[ACTIVITY] Look for the line containing "R60H with target Asp31, Gly32 and Glu34." in the records below. Then output it and all the lines that follow, exactly and without any others.

(Data entries)
:::

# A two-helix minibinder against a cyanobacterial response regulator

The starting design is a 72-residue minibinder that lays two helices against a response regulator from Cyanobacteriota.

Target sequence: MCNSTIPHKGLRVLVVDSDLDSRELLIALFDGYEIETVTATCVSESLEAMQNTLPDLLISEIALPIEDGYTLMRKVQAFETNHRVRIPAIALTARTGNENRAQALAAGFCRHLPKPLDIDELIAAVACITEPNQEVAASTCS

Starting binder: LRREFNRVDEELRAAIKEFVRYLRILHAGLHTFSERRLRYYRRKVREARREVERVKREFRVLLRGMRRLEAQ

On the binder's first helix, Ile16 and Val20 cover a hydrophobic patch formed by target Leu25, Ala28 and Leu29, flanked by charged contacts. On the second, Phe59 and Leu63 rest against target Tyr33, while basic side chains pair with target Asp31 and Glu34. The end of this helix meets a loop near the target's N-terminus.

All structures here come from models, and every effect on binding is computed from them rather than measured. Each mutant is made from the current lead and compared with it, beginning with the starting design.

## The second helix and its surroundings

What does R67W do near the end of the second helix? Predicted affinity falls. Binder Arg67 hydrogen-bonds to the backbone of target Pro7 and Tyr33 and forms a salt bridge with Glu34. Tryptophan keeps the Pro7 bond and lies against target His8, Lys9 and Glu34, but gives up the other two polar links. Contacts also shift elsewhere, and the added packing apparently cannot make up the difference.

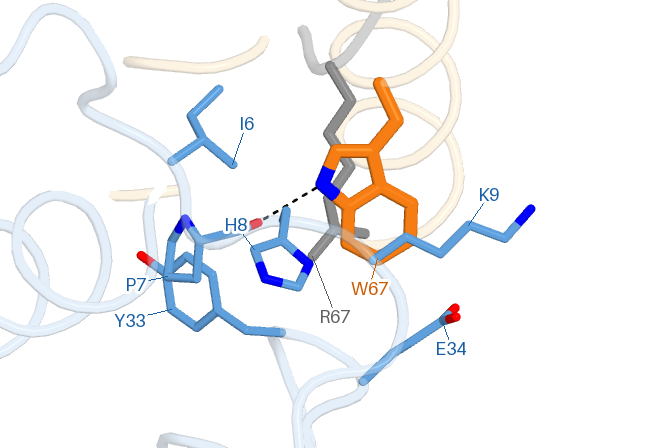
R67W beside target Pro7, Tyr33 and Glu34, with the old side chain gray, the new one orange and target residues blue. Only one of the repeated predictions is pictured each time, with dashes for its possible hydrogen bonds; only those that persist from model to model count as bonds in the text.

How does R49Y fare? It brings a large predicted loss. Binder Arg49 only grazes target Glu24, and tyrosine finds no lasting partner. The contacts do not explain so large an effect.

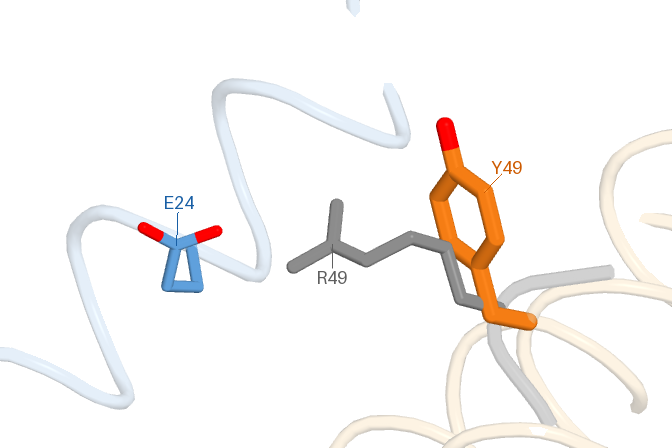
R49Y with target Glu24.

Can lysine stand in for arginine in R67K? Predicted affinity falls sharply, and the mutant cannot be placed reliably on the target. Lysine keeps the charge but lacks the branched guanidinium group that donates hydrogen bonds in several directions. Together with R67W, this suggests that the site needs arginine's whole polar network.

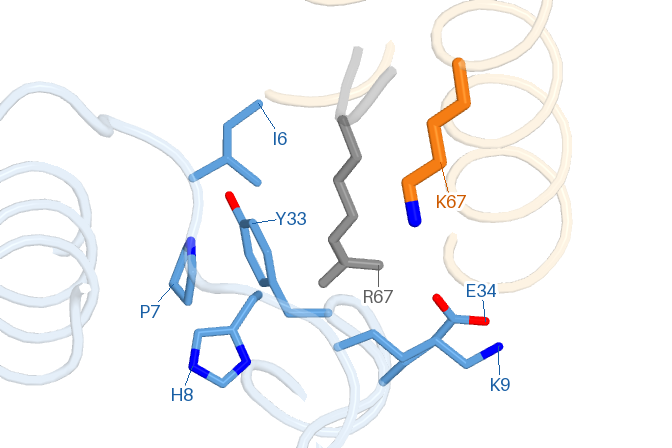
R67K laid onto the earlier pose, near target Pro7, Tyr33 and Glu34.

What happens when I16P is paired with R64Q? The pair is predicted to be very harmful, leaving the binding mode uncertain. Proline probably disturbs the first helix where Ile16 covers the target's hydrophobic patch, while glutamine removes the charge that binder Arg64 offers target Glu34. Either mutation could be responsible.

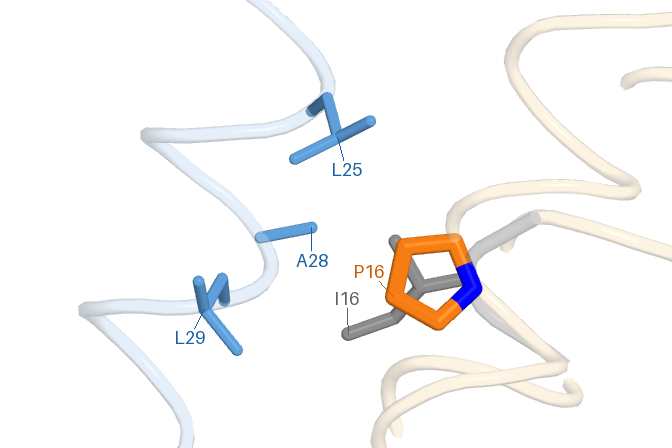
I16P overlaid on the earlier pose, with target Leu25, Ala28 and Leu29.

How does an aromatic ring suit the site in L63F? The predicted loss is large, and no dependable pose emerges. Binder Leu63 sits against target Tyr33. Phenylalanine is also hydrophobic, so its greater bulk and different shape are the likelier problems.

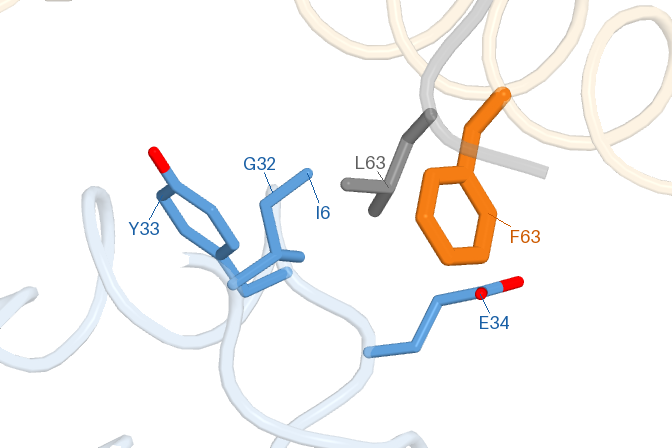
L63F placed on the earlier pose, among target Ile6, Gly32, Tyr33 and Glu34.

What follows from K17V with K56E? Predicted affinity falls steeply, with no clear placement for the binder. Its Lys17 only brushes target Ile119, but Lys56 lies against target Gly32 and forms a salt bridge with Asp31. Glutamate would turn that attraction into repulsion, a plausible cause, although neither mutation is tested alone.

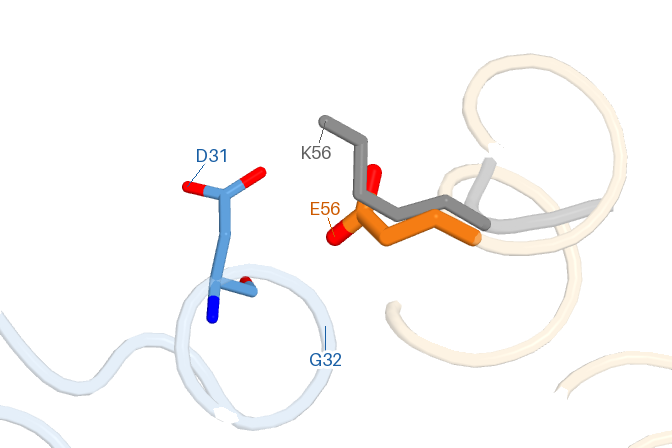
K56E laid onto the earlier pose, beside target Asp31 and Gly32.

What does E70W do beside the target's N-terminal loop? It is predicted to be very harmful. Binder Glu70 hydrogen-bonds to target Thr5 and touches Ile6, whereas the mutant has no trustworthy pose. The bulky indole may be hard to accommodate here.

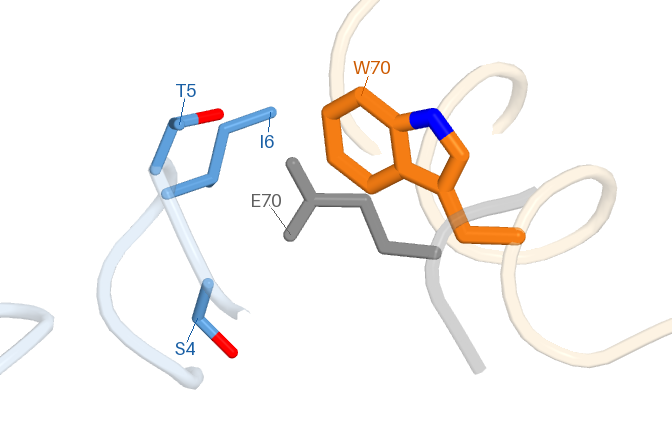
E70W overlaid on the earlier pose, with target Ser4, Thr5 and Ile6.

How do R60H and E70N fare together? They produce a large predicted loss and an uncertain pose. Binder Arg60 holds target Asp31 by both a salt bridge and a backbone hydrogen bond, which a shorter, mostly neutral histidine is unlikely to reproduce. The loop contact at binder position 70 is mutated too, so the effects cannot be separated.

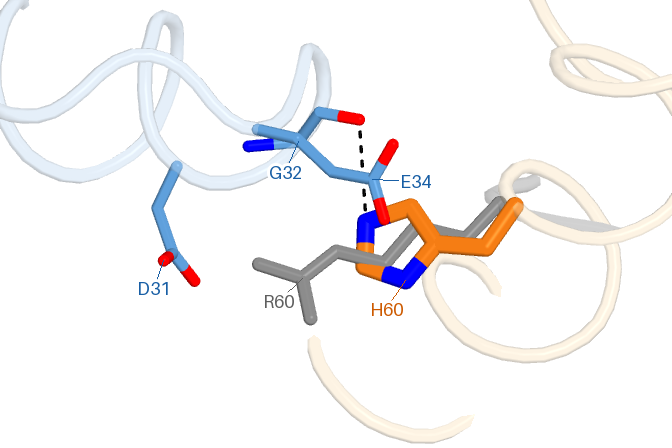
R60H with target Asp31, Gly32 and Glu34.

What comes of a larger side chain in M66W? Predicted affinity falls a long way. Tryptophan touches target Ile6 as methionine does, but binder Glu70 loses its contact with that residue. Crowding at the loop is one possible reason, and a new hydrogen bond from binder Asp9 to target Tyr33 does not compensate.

:::

[EXPECTED OUTPUT]
R60H with target Asp31, Gly32 and Glu34.

What comes of a larger side chain in M66W? Predicted affinity falls a long way. Tryptophan touches target Ile6 as methionine does, but binder Glu70 loses its contact with that residue. Crowding at the loop is one possible reason, and a new hydrogen bond from binder Asp9 to target Tyr33 does not compensate.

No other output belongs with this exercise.